-------- Information shown --------

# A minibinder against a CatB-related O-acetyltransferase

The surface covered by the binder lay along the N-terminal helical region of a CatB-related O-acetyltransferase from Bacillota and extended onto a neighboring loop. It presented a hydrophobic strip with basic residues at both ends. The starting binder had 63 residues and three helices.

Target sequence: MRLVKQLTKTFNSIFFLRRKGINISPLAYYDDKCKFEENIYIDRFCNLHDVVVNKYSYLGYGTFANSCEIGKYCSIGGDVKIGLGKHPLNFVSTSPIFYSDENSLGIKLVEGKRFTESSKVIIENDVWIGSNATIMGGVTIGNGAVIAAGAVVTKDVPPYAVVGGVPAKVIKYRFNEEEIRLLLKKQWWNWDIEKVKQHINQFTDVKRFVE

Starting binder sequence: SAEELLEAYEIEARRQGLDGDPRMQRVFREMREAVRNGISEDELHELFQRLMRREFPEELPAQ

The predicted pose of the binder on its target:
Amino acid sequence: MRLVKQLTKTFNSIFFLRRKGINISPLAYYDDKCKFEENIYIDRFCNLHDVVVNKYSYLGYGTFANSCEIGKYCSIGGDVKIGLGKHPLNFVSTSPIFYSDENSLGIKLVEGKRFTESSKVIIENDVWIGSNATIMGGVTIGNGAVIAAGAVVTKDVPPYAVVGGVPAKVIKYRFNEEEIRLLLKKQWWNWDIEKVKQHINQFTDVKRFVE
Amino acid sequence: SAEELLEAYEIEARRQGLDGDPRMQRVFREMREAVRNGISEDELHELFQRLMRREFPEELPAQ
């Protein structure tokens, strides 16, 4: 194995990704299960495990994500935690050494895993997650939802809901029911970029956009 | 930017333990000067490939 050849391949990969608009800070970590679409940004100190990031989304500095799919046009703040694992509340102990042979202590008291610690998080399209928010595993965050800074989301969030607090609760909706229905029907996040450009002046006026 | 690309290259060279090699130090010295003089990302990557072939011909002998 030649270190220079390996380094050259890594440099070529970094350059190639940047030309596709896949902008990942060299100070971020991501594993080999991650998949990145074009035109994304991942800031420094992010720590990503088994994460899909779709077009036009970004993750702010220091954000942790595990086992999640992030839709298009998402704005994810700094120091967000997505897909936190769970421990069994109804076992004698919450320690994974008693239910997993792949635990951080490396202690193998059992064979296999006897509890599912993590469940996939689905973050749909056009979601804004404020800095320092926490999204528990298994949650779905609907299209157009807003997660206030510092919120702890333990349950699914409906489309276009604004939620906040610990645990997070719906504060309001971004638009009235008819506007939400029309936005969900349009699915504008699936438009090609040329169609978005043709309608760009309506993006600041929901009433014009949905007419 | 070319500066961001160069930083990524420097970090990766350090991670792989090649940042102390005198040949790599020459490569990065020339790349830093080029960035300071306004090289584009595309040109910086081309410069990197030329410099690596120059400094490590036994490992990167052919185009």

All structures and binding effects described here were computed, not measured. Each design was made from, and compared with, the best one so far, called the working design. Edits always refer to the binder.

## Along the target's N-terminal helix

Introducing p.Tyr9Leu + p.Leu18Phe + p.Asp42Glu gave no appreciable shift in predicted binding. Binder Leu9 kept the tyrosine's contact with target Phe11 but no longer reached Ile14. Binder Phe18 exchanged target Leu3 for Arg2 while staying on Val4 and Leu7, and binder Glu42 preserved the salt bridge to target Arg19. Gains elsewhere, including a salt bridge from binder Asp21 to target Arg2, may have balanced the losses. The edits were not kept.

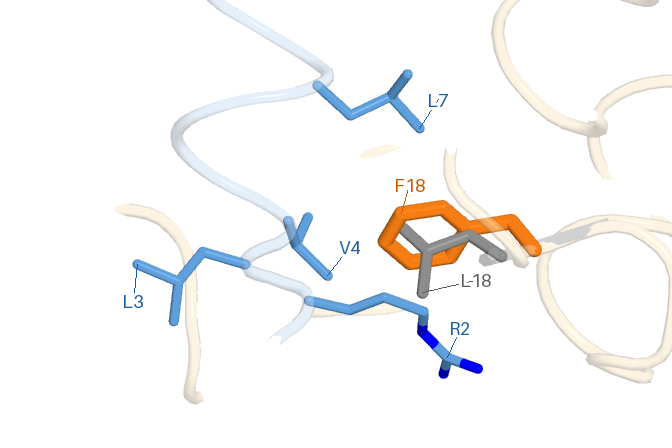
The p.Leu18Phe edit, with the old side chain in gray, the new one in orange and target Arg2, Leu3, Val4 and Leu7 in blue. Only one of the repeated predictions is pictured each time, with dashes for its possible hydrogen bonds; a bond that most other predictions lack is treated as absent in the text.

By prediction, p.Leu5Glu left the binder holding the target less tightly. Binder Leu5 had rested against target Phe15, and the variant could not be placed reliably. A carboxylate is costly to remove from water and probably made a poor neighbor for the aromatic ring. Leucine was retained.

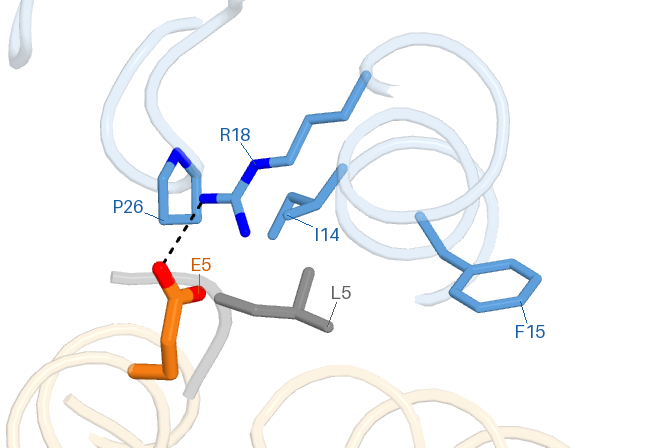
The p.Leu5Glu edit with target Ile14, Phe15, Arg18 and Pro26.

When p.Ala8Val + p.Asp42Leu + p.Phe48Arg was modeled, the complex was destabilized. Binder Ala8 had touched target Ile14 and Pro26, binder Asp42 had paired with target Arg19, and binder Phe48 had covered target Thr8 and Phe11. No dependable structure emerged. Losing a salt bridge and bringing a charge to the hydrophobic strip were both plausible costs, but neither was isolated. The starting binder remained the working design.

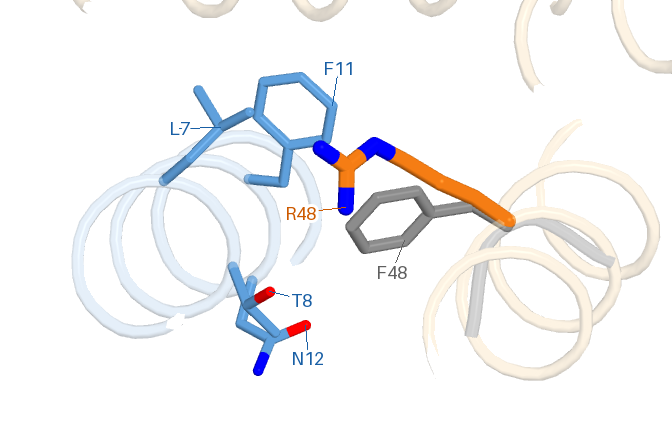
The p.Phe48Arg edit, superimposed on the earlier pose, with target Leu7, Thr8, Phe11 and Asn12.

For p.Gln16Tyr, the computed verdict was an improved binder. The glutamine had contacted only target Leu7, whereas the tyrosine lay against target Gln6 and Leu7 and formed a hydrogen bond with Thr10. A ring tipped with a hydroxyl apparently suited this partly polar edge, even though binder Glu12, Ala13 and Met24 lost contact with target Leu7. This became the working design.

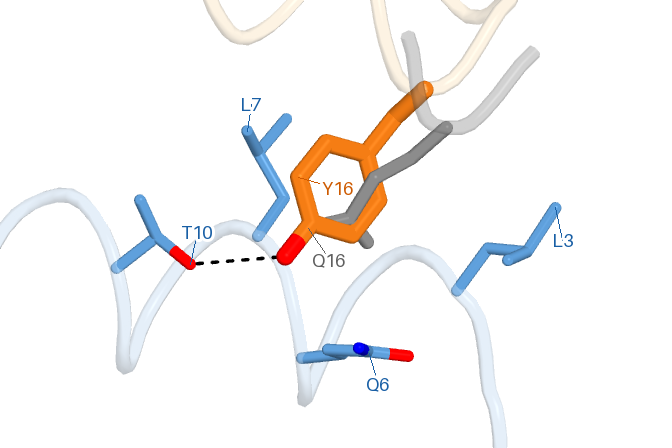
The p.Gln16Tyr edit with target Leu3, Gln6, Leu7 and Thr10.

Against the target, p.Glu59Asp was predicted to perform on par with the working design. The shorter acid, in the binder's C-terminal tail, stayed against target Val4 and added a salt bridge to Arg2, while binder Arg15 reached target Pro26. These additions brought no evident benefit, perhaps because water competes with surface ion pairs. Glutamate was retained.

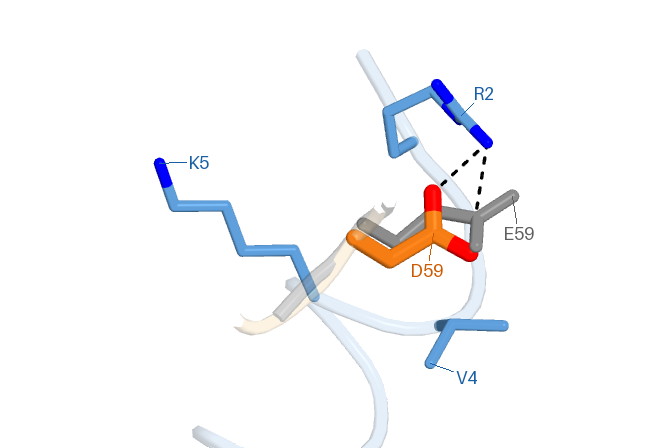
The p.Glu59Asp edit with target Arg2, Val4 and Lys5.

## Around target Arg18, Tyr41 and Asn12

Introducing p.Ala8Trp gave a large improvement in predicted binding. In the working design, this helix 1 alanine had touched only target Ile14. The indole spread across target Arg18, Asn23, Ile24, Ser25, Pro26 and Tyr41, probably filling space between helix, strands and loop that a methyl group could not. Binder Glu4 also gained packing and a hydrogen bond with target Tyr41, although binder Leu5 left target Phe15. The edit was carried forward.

--------

*How to complete this task*: What is the number of lines in the records that contain "SAEELLEAYEIEARRQGLDGDPRMQRVFREMREAVRNGISEDELHELFQRLMRREFPEELPAQ"? Give that number only.

*Response for this exercise*: 2